Typically, the entire marketing database is available in a logical view that takes a highly dimensional data model and presents a flattened view with an intuitive list of fields grouped by subject areas. Most applications also facilitate offer management processes for recording all financial costs and response assumptions. This allows you to compare planned versus actual results and enables full ROI calculations.

Marketing Resource Management

Marketing Resource Management (MRM) is the next level of automation for efficiently getting marketing tasks accomplished. When implemented correctly, MRM dramatically reduces the manual process involved in planning via multiple spreadsheets. As a result, it substantially reduces the need, and costs associated with, preparing time-consuming status updates throughout campaign implementation. That allows you to focus your resources on strategic activities rather than managing manual processes. Three broad areas comprise MRM:

• Production management, including a marketing calendar for managing activities and a workflow for managing individual tasks within each activity. Processes defined through your best practices ensure compliance every time. Project managers can set schedules and assign work to appropriate roles or individuals. Graphic displays of the tasks involved in delivering marketing projects provide insight into the production process and facilitate collaboration among your extended team of agencies and vendors.

• Asset management provides efficient access to marketing’s physical and digital assets.

• Financial management and planning provide data for budget control and forecasting. This enables improved financial decision-making and control with an up-to-the-minute view of budgeted, forecasted, committed and actual spend by project type, initiative, budget and date.
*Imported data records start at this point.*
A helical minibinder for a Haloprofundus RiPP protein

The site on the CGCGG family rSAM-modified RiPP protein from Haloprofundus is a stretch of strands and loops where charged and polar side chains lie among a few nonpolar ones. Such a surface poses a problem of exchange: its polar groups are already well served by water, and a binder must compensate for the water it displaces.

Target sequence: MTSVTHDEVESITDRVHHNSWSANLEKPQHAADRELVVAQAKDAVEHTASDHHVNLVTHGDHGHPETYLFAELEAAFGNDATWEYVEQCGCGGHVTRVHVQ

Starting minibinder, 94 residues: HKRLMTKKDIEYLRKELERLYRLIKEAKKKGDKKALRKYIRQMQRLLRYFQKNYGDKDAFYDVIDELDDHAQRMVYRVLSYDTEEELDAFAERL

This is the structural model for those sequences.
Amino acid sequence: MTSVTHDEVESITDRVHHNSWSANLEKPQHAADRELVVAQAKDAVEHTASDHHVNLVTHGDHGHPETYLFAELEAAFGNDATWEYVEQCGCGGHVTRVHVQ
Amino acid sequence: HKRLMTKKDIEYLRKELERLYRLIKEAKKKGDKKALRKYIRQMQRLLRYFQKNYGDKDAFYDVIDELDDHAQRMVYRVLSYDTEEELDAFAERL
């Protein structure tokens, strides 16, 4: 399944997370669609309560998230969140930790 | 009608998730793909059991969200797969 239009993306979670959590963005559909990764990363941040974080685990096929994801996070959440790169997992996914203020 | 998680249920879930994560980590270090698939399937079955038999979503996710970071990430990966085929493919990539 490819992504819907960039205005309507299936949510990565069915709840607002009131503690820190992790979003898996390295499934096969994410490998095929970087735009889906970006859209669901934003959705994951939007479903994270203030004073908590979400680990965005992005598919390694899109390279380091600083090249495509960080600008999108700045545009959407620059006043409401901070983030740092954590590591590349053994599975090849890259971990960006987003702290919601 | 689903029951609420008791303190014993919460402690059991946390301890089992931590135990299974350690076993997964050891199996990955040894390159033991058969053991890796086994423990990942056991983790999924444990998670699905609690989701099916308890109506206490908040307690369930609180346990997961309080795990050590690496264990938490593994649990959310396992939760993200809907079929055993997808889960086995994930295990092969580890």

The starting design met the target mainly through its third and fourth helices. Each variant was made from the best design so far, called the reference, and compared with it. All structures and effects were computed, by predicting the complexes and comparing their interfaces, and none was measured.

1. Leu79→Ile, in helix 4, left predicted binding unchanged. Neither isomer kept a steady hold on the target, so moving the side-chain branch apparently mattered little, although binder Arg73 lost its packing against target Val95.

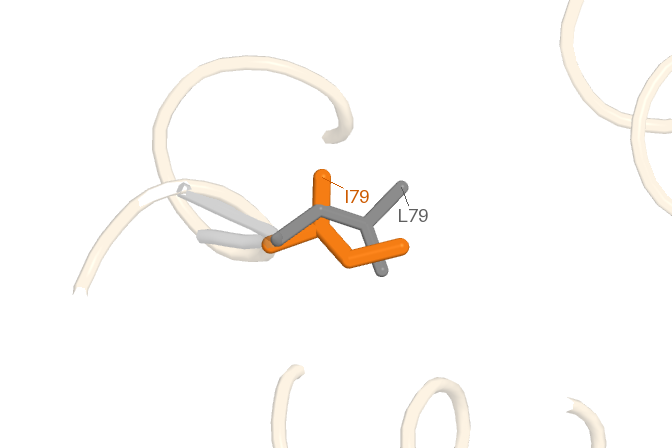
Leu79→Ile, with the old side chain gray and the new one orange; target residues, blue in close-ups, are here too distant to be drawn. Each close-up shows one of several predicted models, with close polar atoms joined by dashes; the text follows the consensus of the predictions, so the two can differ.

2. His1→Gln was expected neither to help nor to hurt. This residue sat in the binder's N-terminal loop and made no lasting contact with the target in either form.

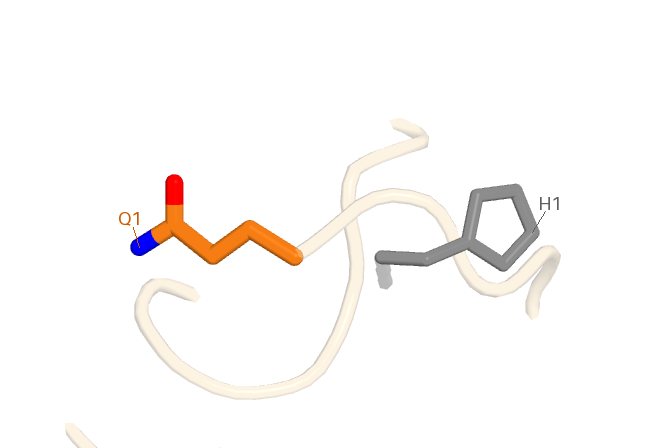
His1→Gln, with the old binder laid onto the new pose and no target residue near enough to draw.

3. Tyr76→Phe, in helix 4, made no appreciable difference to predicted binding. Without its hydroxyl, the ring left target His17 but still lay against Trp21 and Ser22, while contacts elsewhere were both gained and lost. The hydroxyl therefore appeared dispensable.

The Demand for Marketing Intelligence

As a marketer, you are always striving to keep ahead of fast changing industry trends, competitive pressures, economic fluctuations, fragmented markets and changing consumption habits. At the same time, channels are becoming more complex with dynamic content enabled through print and electronic communications. Finally, your ability to execute marketing programs successfully is being put to the test with the executive call for “doing more with less”. Tapping into any level of marketing intelligence automation ensures that you can be more efficient and more effective in all of your increasingly complex marketing initiatives.